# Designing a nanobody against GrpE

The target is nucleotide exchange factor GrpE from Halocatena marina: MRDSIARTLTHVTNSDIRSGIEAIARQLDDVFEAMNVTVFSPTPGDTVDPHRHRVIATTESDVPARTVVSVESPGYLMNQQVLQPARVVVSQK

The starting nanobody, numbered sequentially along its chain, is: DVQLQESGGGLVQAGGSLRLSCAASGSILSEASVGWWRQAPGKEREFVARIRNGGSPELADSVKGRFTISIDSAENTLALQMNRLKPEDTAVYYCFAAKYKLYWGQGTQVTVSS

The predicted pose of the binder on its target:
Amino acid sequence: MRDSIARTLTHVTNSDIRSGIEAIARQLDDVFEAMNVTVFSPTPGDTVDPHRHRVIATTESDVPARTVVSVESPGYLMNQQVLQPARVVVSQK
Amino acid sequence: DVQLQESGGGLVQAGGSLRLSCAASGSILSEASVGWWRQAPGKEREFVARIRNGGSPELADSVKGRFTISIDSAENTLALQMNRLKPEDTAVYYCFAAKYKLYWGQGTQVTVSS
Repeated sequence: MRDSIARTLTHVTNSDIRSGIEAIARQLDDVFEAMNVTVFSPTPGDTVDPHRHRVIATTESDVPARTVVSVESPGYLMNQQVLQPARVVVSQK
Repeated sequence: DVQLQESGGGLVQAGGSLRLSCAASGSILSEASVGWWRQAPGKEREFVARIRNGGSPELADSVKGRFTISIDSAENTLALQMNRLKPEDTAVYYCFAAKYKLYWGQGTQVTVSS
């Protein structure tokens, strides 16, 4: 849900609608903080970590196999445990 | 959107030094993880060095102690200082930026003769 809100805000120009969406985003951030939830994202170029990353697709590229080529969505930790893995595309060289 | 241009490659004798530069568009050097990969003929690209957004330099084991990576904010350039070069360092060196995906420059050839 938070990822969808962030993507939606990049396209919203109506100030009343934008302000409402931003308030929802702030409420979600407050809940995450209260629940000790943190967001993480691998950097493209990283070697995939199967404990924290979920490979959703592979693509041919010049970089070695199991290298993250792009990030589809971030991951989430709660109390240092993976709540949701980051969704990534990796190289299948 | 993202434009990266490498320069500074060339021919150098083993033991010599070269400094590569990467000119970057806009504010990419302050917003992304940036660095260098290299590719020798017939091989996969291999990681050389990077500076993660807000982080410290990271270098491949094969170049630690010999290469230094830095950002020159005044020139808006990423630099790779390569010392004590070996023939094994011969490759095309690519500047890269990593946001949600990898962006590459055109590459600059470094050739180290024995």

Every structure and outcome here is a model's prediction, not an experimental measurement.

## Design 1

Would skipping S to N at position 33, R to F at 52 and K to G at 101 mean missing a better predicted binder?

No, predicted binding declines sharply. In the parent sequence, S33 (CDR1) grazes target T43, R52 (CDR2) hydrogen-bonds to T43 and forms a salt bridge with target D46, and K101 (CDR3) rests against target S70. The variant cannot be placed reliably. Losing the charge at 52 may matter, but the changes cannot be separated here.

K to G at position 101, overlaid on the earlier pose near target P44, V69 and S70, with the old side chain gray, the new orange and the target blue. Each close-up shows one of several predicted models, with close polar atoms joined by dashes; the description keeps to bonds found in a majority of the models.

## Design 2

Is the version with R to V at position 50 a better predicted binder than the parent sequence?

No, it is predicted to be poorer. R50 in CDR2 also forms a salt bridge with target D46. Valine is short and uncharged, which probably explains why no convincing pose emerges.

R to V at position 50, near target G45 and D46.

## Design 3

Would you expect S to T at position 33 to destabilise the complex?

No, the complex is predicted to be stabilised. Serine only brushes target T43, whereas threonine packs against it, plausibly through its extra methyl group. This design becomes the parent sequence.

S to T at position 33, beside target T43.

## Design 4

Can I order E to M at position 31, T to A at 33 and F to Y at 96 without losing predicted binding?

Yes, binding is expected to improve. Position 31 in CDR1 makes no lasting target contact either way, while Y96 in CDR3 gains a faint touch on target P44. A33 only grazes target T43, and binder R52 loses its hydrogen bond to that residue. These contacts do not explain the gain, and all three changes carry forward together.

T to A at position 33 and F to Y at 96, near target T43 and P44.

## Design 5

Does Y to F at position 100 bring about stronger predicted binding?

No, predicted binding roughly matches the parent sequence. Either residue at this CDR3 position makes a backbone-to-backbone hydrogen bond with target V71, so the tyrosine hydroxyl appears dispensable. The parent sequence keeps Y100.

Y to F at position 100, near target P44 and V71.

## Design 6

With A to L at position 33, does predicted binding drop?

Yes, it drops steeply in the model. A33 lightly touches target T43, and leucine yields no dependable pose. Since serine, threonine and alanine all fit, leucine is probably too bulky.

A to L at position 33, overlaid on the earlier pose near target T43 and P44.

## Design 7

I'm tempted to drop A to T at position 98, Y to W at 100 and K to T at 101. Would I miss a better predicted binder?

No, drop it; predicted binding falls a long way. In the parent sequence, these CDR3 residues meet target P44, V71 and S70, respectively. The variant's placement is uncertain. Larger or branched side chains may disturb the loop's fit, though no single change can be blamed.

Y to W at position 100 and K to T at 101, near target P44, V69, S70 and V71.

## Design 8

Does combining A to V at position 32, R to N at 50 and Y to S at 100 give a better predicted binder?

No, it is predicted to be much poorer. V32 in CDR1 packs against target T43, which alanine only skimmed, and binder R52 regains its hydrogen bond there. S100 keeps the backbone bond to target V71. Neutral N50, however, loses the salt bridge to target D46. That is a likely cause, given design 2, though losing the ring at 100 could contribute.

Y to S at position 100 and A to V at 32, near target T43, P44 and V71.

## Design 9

Prompt. Full transcription, please: every entry, exactly as written.

Output below.
# Designing a nanobody against GrpE

The target is nucleotide exchange factor GrpE from Halocatena marina: MRDSIARTLTHVTNSDIRSGIEAIARQLDDVFEAMNVTVFSPTPGDTVDPHRHRVIATTESDVPARTVVSVESPGYLMNQQVLQPARVVVSQK

The starting nanobody, numbered sequentially along its chain, is: DVQLQESGGGLVQAGGSLRLSCAASGSILSEASVGWWRQAPGKEREFVARIRNGGSPELADSVKGRFTISIDSAENTLALQMNRLKPEDTAVYYCFAAKYKLYWGQGTQVTVSS

The predicted pose of the binder on its target:
Amino acid sequence: MRDSIARTLTHVTNSDIRSGIEAIARQLDDVFEAMNVTVFSPTPGDTVDPHRHRVIATTESDVPARTVVSVESPGYLMNQQVLQPARVVVSQK
Amino acid sequence: DVQLQESGGGLVQAGGSLRLSCAASGSILSEASVGWWRQAPGKEREFVARIRNGGSPELADSVKGRFTISIDSAENTLALQMNRLKPEDTAVYYCFAAKYKLYWGQGTQVTVSS
Repeated sequence: MRDSIARTLTHVTNSDIRSGIEAIARQLDDVFEAMNVTVFSPTPGDTVDPHRHRVIATTESDVPARTVVSVESPGYLMNQQVLQPARVVVSQK
Repeated sequence: DVQLQESGGGLVQAGGSLRLSCAASGSILSEASVGWWRQAPGKEREFVARIRNGGSPELADSVKGRFTISIDSAENTLALQMNRLKPEDTAVYYCFAAKYKLYWGQGTQVTVSS
């Protein structure tokens, strides 16, 4: 849900609608903080970590196999445990 | 959107030094993880060095102690200082930026003769 809100805000120009969406985003951030939830994202170029990353697709590229080529969505930790893995595309060289 | 241009490659004798530069568009050097990969003929690209957004330099084991990576904010350039070069360092060196995906420059050839 938070990822969808962030993507939606990049396209919203109506100030009343934008302000409402931003308030929802702030409420979600407050809940995450209260629940000790943190967001993480691998950097493209990283070697995939199967404990924290979920490979959703592979693509041919010049970089070695199991290298993250792009990030589809971030991951989430709660109390240092993976709540949701980051969704990534990796190289299948 | 993202434009990266490498320069500074060339021919150098083993033991010599070269400094590569990467000119970057806009504010990419302050917003992304940036660095260098290299590719020798017939091989996969291999990681050389990077500076993660807000982080410290990271270098491949094969170049630690010999290469230094830095950002020159005044020139808006990423630099790779390569010392004590070996023939094994011969490759095309690519500047890269990593946001949600990898962006590459055109590459600059470094050739180290024995």

Every structure and outcome here is a model's prediction, not an experimental measurement.

## Design 1

Would skipping S to N at position 33, R to F at 52 and K to G at 101 mean missing a better predicted binder?

No, predicted binding declines sharply. In the parent sequence, S33 (CDR1) grazes target T43, R52 (CDR2) hydrogen-bonds to T43 and forms a salt bridge with target D46, and K101 (CDR3) rests against target S70. The variant cannot be placed reliably. Losing the charge at 52 may matter, but the changes cannot be separated here.

K to G at position 101, overlaid on the earlier pose near target P44, V69 and S70, with the old side chain gray, the new orange and the target blue. Each close-up shows one of several predicted models, with close polar atoms joined by dashes; the description keeps to bonds found in a majority of the models.

## Design 2

Is the version with R to V at position 50 a better predicted binder than the parent sequence?

No, it is predicted to be poorer. R50 in CDR2 also forms a salt bridge with target D46. Valine is short and uncharged, which probably explains why no convincing pose emerges.

R to V at position 50, near target G45 and D46.

## Design 3

Would you expect S to T at position 33 to destabilise the complex?

No, the complex is predicted to be stabilised. Serine only brushes target T43, whereas threonine packs against it, plausibly through its extra methyl group. This design becomes the parent sequence.

S to T at position 33, beside target T43.

## Design 4

Can I order E to M at position 31, T to A at 33 and F to Y at 96 without losing predicted binding?

Yes, binding is expected to improve. Position 31 in CDR1 makes no lasting target contact either way, while Y96 in CDR3 gains a faint touch on target P44. A33 only grazes target T43, and binder R52 loses its hydrogen bond to that residue. These contacts do not explain the gain, and all three changes carry forward together.

T to A at position 33 and F to Y at 96, near target T43 and P44.

## Design 5

Does Y to F at position 100 bring about stronger predicted binding?

No, predicted binding roughly matches the parent sequence. Either residue at this CDR3 position makes a backbone-to-backbone hydrogen bond with target V71, so the tyrosine hydroxyl appears dispensable. The parent sequence keeps Y100.

Y to F at position 100, near target P44 and V71.

## Design 6

With A to L at position 33, does predicted binding drop?

Yes, it drops steeply in the model. A33 lightly touches target T43, and leucine yields no dependable pose. Since serine, threonine and alanine all fit, leucine is probably too bulky.

A to L at position 33, overlaid on the earlier pose near target T43 and P44.

## Design 7

I'm tempted to drop A to T at position 98, Y to W at 100 and K to T at 101. Would I miss a better predicted binder?

No, drop it; predicted binding falls a long way. In the parent sequence, these CDR3 residues meet target P44, V71 and S70, respectively. The variant's placement is uncertain. Larger or branched side chains may disturb the loop's fit, though no single change can be blamed.

Y to W at position 100 and K to T at 101, near target P44, V69, S70 and V71.

## Design 8

Does combining A to V at position 32, R to N at 50 and Y to S at 100 give a better predicted binder?

No, it is predicted to be much poorer. V32 in CDR1 packs against target T43, which alanine only skimmed, and binder R52 regains its hydrogen bond there. S100 keeps the backbone bond to target V71. Neutral N50, however, loses the salt bridge to target D46. That is a likely cause, given design 2, though losing the ring at 100 could contribute.

Y to S at position 100 and A to V at 32, near target T43, P44 and V71.

## Design 9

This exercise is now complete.